Retailers and other companies have to make sure that they get products where they belong efficiently and quickly. Manhattan Associates (NASDAQ:MANH) helps its customers do exactly that, with its supply chain management tools providing helpful support. Coming into Manhattan Associates' fourth-quarter financial report on Tuesday, investors were looking for more growth from the company, and it delivered record results on the top and bottom lines that further established Manhattan Associates' ability to make progress. Let's take a closer look at how Manhattan Associates did and what could come next for the supply chain management company.
Will the records ever stop for Manhattan Associates?
Manhattan Associates' fourth-quarter performance was par for the course for longtime investors in the company. Revenue jumped 8% to $141.4 million, setting a new record for sales and largely meeting expectations among investors. Net income soared 30% to $26.4 million, and even after allowing for certain extraordinary items, adjusted earnings per share climbed to $0.39 per share, $0.04 above the consensus forecast among those following the stock.

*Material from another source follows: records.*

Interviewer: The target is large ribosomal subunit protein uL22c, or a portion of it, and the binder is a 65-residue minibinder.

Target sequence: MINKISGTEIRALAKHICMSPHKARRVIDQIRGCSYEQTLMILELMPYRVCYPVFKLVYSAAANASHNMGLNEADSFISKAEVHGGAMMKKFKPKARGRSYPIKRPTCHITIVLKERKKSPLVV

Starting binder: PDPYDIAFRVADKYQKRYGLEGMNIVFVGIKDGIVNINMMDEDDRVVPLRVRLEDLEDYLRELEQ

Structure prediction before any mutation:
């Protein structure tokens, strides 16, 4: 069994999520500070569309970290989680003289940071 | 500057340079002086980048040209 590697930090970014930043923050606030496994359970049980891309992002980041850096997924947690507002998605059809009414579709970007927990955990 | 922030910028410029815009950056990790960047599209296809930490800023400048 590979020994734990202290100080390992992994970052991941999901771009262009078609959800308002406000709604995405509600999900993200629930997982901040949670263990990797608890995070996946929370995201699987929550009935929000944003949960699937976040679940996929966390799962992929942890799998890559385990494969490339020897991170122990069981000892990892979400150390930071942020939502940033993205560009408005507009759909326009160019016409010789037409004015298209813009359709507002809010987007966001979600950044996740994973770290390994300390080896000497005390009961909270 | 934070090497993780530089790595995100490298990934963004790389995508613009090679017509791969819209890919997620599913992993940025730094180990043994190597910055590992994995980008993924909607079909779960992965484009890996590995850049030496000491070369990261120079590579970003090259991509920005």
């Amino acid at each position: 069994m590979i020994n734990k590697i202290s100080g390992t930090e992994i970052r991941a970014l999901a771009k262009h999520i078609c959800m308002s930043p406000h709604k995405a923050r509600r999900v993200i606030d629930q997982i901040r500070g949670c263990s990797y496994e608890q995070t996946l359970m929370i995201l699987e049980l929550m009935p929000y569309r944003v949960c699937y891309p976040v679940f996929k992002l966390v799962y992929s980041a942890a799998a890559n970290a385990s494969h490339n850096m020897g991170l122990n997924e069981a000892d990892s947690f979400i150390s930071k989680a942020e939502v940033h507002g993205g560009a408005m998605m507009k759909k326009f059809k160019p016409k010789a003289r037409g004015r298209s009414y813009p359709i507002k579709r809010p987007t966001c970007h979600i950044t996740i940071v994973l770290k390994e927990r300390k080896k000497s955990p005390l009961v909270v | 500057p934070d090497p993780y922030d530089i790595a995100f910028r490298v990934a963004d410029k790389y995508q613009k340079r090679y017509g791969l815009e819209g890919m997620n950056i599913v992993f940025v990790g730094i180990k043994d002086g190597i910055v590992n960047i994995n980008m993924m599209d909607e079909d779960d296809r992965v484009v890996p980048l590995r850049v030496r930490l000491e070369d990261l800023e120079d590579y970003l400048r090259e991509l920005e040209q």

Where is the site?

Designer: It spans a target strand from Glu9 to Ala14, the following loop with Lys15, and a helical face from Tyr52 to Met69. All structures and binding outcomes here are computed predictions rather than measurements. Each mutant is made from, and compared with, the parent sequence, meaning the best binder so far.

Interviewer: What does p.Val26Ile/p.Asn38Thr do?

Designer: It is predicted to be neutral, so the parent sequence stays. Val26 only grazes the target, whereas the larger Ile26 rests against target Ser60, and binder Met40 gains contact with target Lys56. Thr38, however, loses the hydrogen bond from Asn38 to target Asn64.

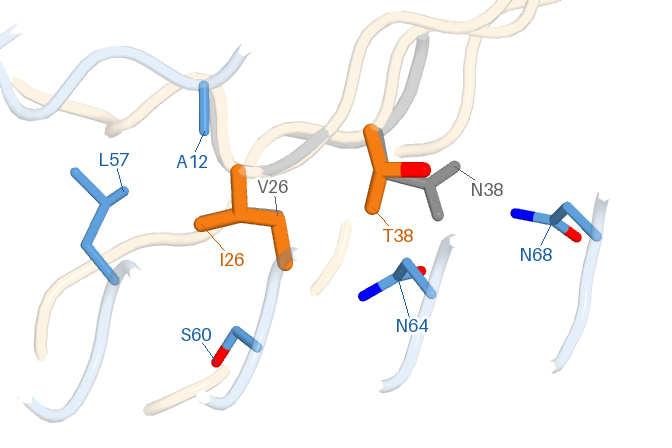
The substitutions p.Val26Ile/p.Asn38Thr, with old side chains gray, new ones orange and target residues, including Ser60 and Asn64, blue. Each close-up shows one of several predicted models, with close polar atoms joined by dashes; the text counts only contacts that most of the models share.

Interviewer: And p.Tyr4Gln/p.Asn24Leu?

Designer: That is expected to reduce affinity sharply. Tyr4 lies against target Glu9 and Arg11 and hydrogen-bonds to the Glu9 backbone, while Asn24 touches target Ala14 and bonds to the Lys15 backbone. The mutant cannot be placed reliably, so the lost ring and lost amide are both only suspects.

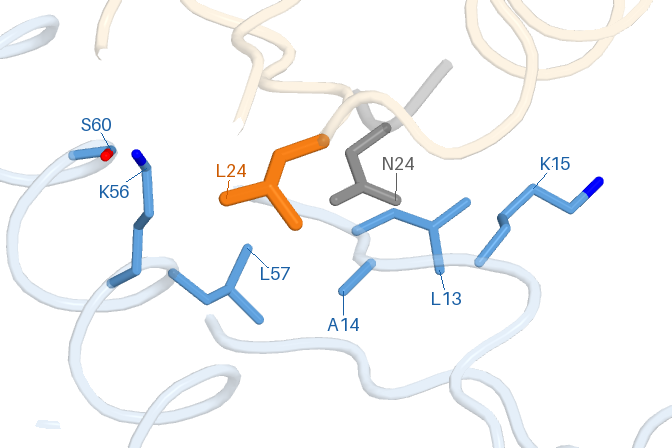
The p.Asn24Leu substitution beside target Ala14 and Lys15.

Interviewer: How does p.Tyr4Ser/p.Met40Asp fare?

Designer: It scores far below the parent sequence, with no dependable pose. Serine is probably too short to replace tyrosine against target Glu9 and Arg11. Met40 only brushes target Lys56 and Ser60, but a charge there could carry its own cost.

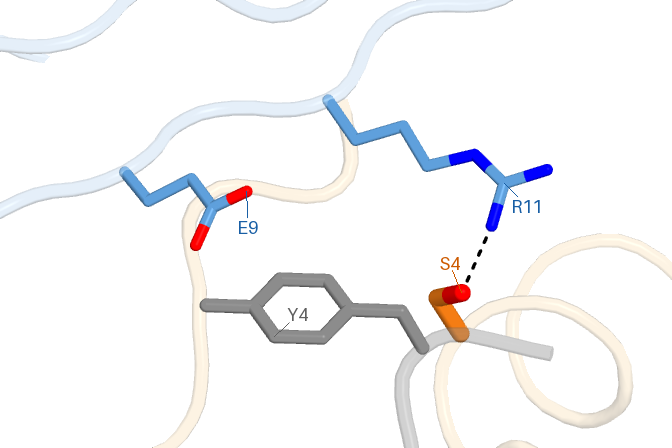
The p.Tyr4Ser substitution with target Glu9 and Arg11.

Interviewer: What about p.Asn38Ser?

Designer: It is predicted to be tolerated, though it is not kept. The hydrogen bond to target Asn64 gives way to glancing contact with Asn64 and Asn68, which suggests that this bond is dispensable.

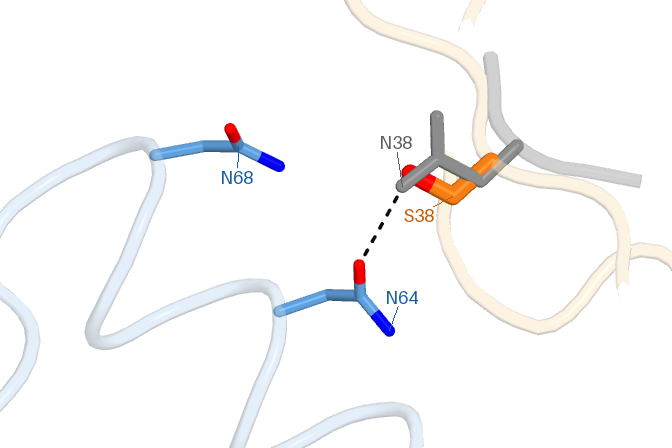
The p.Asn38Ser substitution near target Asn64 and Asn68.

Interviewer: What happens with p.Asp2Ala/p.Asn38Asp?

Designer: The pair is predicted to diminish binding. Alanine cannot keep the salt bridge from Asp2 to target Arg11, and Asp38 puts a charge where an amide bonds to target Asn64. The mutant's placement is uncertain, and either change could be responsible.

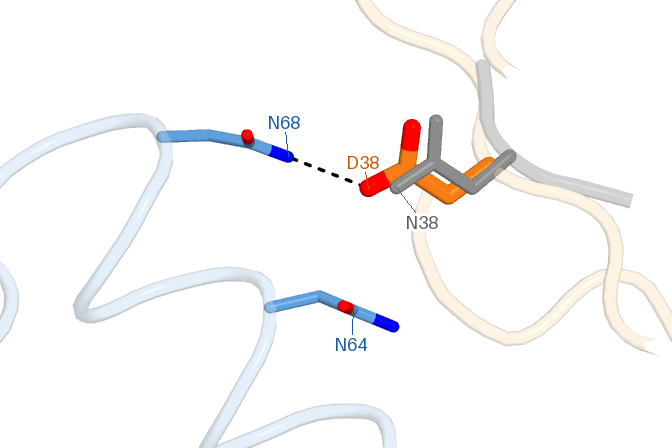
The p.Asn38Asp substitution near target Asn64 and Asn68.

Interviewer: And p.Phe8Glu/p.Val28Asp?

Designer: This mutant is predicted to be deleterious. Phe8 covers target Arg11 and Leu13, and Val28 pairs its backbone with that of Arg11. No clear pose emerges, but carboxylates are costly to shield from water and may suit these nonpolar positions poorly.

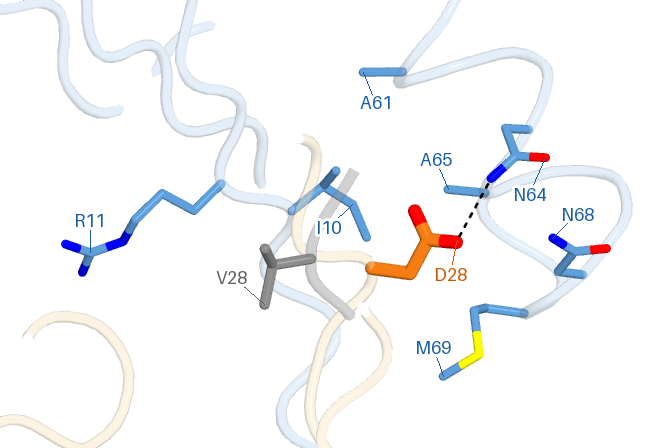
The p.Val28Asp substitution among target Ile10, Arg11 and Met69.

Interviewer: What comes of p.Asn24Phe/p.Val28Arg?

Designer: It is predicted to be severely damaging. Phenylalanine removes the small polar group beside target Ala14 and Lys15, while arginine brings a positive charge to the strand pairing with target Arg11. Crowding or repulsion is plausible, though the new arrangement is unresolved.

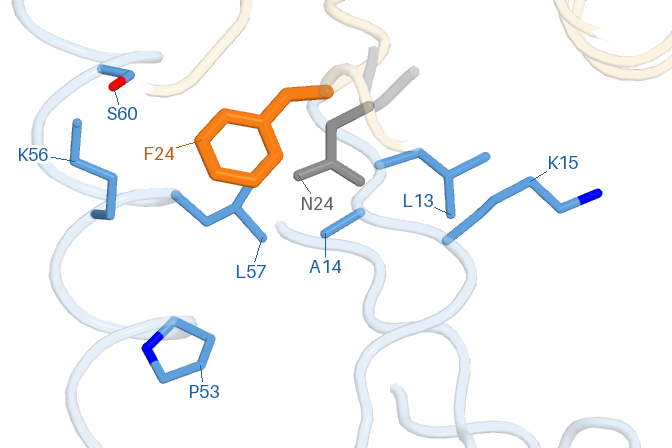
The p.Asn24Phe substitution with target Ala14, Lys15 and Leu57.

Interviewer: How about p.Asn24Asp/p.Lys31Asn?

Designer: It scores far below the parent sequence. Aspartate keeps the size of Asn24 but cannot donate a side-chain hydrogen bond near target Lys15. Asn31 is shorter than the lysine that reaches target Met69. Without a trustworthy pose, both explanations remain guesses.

A closer look at Manhattan Associates' results shows many of the same trends we've seen in past quarters. The services segment saw sales climb 10%, with faster growth in professional services and with customer support and software enhancement revenue lagging behind with growth of just 3%. Hardware-related and other revenue was up less than 2%, with the billed-travel portion of that figure falling from year-ago levels.
Geographically, Manhattan Associates performed best in the Americas, where revenue climbed 8% and operating income jumped by nearly 30%. The Europe/Middle East/Africa saw its operating income nearly double, but revenue in the Asia-Pacific region fell from its year-earlier performance as currency impacts affected its numbers.
The sales team at Manhattan Associates kept up its strong performance, bringing in six contracts with recognized licensing revenue of $1 million or more. New customers included Eddie Bauerand MVP Group, and the company also expanded relationships with companies like Heineken and Coach (NYSE:TPR).
CEO Eddie Capel was happy about the company's success. "This marks our fourth consecutive year of record revenue and earnings per share," Capel said, pointing to "demand for our omni-channel store and distribution management solutions" in powering growth.
Can Manhattan Associates keep moving forward?
Capel sees plenty of good things ahead. "Despite persistent global macro sluggishness," the CEO said, "we will continue to be a serial investor in innovation and focus on the customers to increase market share."
Manhattan Associates' guidance for 2016 was similarly upbeat. The company expects to post revenue of $609 million to $615 million, which would represent growth of between 9.5% and 10.5% and be consistent with current expectations among investors. Manhattan Associates believes that its adjusted earnings per share for 2016 will be within a range of $1.69 to $1.72, which is above the $1.66 per share consensus forecast currently held by investors. That would equate to growth of 11% to 13%.
The big question is whether Manhattan Associates will enjoy the success of its customers. For instance, Coach enjoyed a relatively solid holiday season, and that could bolster its relationship with the supply chain management solutions provider in future quarters. If Coach or other customers start to have more trouble, then they might not be as willing to use the supply chain products that Manhattan Associates provides.
Manhattan Associates stock fared reasonably well, rising about 2% in after-hours trading following the announcement. Still, with a lofty valuation, investors are counting on future growth to justify the current share price for the company. Manhattan Associates will need to keep executing well to keep investors satisfied throughout 2016 and beyond.